Long-term thinking, says Alexander Rose, executive director of the Long Now Foundation and the 10,000-year clock’s project manager, can inspire confidence. “Imagine somebody asked you to solve climate change in just a few years, you would just think they’re crazy,” he says. “But if someone asked you to imagine how you might solve climate change in two or three or four hundred years, you could imagine how you might get started on a project like that.

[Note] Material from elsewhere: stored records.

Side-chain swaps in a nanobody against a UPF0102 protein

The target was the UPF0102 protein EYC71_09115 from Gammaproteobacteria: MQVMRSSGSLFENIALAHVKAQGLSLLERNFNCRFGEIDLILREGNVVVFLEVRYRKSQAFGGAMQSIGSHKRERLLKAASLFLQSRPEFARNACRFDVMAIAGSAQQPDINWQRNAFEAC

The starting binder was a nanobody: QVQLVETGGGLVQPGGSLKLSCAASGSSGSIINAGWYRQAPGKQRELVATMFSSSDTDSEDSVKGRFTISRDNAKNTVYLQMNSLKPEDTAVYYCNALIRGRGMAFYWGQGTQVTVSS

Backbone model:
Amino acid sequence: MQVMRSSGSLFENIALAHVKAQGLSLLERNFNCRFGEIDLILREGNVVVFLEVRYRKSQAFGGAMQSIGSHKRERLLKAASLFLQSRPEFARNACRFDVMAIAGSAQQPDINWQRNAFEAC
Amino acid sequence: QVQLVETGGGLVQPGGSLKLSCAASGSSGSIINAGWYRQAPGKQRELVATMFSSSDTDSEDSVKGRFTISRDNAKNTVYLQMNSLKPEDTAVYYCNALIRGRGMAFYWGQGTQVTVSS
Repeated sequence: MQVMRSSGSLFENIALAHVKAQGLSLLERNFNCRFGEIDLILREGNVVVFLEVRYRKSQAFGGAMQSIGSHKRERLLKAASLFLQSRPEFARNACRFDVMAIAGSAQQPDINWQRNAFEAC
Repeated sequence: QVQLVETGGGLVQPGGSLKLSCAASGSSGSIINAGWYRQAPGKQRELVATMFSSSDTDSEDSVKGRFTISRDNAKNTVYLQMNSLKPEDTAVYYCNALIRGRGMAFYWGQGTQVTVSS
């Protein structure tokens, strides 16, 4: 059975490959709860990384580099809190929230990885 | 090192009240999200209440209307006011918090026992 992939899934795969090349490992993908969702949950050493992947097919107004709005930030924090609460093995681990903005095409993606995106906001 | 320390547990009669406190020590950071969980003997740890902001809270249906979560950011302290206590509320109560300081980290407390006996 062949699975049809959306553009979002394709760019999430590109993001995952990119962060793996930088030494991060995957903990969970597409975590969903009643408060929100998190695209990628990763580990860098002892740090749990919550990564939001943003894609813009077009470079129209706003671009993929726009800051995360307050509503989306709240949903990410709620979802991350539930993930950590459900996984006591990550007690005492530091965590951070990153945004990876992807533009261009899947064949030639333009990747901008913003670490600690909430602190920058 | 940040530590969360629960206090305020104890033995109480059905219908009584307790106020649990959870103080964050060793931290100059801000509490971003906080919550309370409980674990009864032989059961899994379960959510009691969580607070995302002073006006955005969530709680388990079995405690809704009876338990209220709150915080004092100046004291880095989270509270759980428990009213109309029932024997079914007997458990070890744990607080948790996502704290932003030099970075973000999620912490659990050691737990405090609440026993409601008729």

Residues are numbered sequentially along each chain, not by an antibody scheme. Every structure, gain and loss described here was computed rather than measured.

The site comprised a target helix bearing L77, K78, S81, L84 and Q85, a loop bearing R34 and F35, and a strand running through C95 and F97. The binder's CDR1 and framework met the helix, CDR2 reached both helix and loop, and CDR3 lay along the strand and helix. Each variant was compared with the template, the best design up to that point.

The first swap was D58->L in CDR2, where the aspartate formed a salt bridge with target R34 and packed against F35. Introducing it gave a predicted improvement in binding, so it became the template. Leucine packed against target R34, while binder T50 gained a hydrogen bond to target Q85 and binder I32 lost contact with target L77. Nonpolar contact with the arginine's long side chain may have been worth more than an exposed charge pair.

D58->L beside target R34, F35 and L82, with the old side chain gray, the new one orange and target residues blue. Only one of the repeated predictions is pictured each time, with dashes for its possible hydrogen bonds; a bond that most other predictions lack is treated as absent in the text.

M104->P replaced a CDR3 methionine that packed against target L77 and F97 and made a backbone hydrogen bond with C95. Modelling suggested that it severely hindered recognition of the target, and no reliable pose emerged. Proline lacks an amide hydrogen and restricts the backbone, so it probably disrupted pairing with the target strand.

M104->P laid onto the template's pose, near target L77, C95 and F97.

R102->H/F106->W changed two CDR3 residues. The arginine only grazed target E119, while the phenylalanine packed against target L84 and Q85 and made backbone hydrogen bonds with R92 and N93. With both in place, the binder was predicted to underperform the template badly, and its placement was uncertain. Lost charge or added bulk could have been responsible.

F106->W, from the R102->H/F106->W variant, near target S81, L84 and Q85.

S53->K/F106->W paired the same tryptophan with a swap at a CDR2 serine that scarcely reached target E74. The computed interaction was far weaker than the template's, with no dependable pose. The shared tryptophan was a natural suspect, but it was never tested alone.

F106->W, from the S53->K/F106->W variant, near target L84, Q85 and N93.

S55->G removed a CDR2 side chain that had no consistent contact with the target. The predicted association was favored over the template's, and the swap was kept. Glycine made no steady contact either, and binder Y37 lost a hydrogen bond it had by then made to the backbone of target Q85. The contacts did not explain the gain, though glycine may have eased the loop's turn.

So by giving yourself that time frame, it makes these kinds of intractable problems tractable.”

Fostering long-term thinking requires overcoming people’s natural tendency to think on shorter time horizons.

“Human scales, they’re days, weeks, sometimes months,” says Andrew White, a quantum physicist at the University of Queensland in Brisbane, Australia. “We’re not really comfortable thinking of years.”

Professor White is the custodian of what Guinness World Records calls the “world’s longest continuously running laboratory experiment,” although he insists it is not an experiment but a demonstration.

Started in 1927, the Pitch Drop Experiment consists of a funnel full of pitch, a derivative of tar that looks like black concrete, mounted above a beaker. Pitch is more than 100 billion times as viscous as water, so it takes about a decade for each drip to form and fall into the beaker. The ninth drop broke away in 2014, and now a live webfeed monitors the demonstration.

“In there you can see the drop that dropped before you were born, and the drop that dropped before your parents were born,” says White. “It’s slower than continental drift.”

“Anything that raises awareness of timescale,” says White, “I’m very much in favor of.”